→ **What you should do**: Please restate exactly what appears in the records below from the first line to the line where "structure tokens, strides" is, that line included.

→ **Supplied data**:
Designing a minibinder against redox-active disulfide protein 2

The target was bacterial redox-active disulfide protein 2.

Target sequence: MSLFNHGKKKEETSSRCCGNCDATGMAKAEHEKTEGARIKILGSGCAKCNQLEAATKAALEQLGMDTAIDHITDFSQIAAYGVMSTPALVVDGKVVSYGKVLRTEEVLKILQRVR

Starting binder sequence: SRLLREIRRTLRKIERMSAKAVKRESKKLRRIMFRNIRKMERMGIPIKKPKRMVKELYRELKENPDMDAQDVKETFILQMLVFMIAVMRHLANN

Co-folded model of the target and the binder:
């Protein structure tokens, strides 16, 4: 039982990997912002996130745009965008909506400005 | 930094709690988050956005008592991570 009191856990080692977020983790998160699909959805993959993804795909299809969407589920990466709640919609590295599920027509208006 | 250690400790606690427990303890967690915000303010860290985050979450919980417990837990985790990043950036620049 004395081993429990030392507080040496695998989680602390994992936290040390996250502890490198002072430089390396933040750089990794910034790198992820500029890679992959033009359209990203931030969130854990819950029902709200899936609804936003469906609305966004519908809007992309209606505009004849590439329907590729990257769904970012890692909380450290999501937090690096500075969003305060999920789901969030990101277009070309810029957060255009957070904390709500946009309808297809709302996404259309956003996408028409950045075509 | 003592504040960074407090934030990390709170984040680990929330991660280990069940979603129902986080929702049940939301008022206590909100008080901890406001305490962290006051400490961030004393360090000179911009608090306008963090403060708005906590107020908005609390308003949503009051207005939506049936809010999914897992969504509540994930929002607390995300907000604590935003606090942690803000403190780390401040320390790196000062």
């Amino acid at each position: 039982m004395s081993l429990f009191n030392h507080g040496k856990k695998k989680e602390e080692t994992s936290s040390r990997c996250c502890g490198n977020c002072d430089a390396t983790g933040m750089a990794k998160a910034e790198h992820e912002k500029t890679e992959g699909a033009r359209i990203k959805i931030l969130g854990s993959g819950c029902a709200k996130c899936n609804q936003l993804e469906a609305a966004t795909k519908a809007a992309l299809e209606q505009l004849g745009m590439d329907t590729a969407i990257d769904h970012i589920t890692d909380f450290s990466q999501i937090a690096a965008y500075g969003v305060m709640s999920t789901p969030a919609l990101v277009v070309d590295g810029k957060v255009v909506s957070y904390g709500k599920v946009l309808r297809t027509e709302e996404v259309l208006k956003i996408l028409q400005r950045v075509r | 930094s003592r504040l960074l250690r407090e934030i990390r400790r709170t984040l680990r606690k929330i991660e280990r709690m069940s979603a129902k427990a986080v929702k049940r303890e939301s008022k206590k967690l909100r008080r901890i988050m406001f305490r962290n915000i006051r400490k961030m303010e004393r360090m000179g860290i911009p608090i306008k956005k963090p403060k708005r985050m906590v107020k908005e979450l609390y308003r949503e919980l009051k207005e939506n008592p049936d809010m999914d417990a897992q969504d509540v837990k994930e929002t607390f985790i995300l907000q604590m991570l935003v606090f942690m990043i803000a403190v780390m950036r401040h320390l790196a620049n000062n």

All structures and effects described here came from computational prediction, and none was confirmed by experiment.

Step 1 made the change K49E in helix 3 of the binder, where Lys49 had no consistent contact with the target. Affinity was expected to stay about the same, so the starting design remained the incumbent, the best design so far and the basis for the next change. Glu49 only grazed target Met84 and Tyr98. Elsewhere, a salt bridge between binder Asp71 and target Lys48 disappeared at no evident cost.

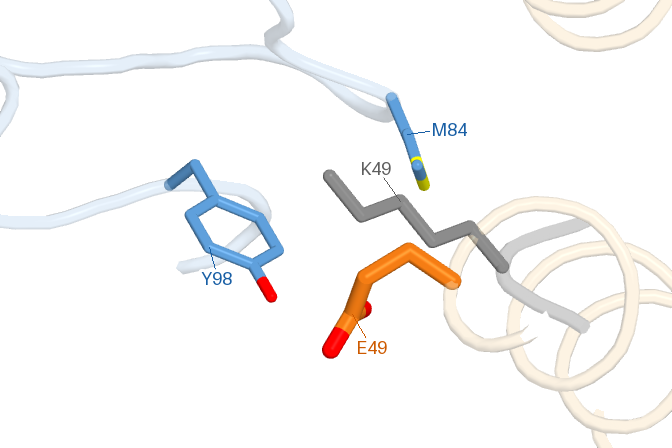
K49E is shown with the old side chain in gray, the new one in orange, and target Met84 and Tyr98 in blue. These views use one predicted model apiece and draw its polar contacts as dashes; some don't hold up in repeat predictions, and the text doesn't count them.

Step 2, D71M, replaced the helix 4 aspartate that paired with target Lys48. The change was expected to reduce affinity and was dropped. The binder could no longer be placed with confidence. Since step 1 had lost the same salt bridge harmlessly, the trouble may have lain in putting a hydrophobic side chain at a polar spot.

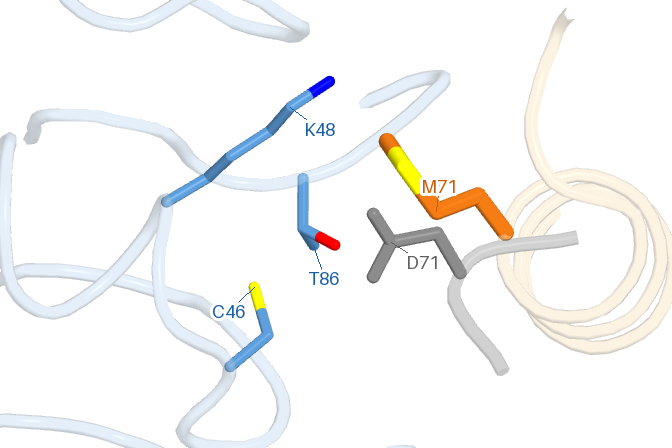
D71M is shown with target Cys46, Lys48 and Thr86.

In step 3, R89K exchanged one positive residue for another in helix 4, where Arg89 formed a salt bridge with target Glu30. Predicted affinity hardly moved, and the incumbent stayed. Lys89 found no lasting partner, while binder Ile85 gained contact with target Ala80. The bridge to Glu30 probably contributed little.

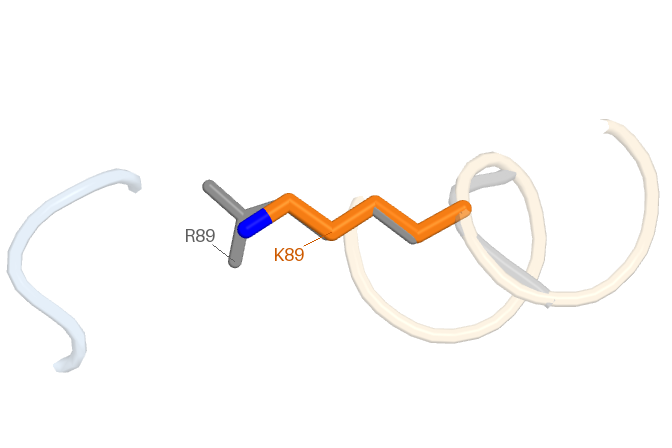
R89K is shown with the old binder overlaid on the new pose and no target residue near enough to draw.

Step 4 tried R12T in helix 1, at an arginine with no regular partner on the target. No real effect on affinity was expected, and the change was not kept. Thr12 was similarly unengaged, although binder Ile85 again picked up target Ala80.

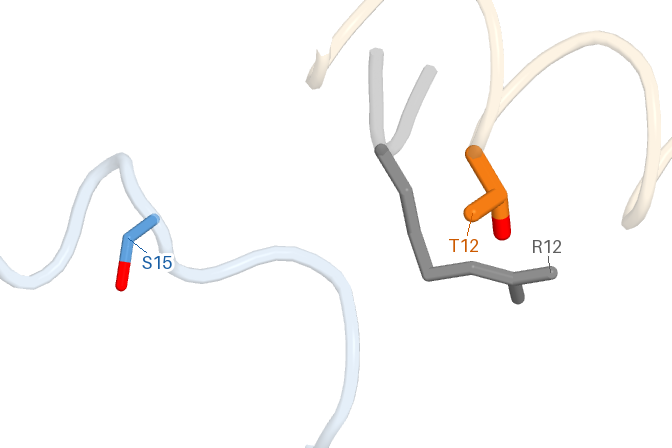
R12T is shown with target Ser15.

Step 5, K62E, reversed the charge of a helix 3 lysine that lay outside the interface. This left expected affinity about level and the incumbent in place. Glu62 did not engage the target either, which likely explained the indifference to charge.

→ **Result of this task**:
Designing a minibinder against redox-active disulfide protein 2

The target was bacterial redox-active disulfide protein 2.

Target sequence: MSLFNHGKKKEETSSRCCGNCDATGMAKAEHEKTEGARIKILGSGCAKCNQLEAATKAALEQLGMDTAIDHITDFSQIAAYGVMSTPALVVDGKVVSYGKVLRTEEVLKILQRVR

Starting binder sequence: SRLLREIRRTLRKIERMSAKAVKRESKKLRRIMFRNIRKMERMGIPIKKPKRMVKELYRELKENPDMDAQDVKETFILQMLVFMIAVMRHLANN

Co-folded model of the target and the binder:
């Protein structure tokens, strides 16, 4: 039982990997912002996130745009965008909506400005 | 930094709690988050956005008592991570 009191856990080692977020983790998160699909959805993959993804795909299809969407589920990466709640919609590295599920027509208006 | 250690400790606690427990303890967690915000303010860290985050979450919980417990837990985790990043950036620049 004395081993429990030392507080040496695998989680602390994992936290040390996250502890490198002072430089390396933040750089990794910034790198992820500029890679992959033009359209990203931030969130854990819950029902709200899936609804936003469906609305966004519908809007992309209606505009004849590439329907590729990257769904970012890692909380450290999501937090690096500075969003305060999920789901969030990101277009070309810029957060255009957070904390709500946009309808297809709302996404259309956003996408028409950045075509 | 003592504040960074407090934030990390709170984040680990929330991660280990069940979603129902986080929702049940939301008022206590909100008080901890406001305490962290006051400490961030004393360090000179911009608090306008963090403060708005906590107020908005609390308003949503009051207005939506049936809010999914897992969504509540994930929002607390995300907000604590935003606090942690803000403190780390401040320390790196000062």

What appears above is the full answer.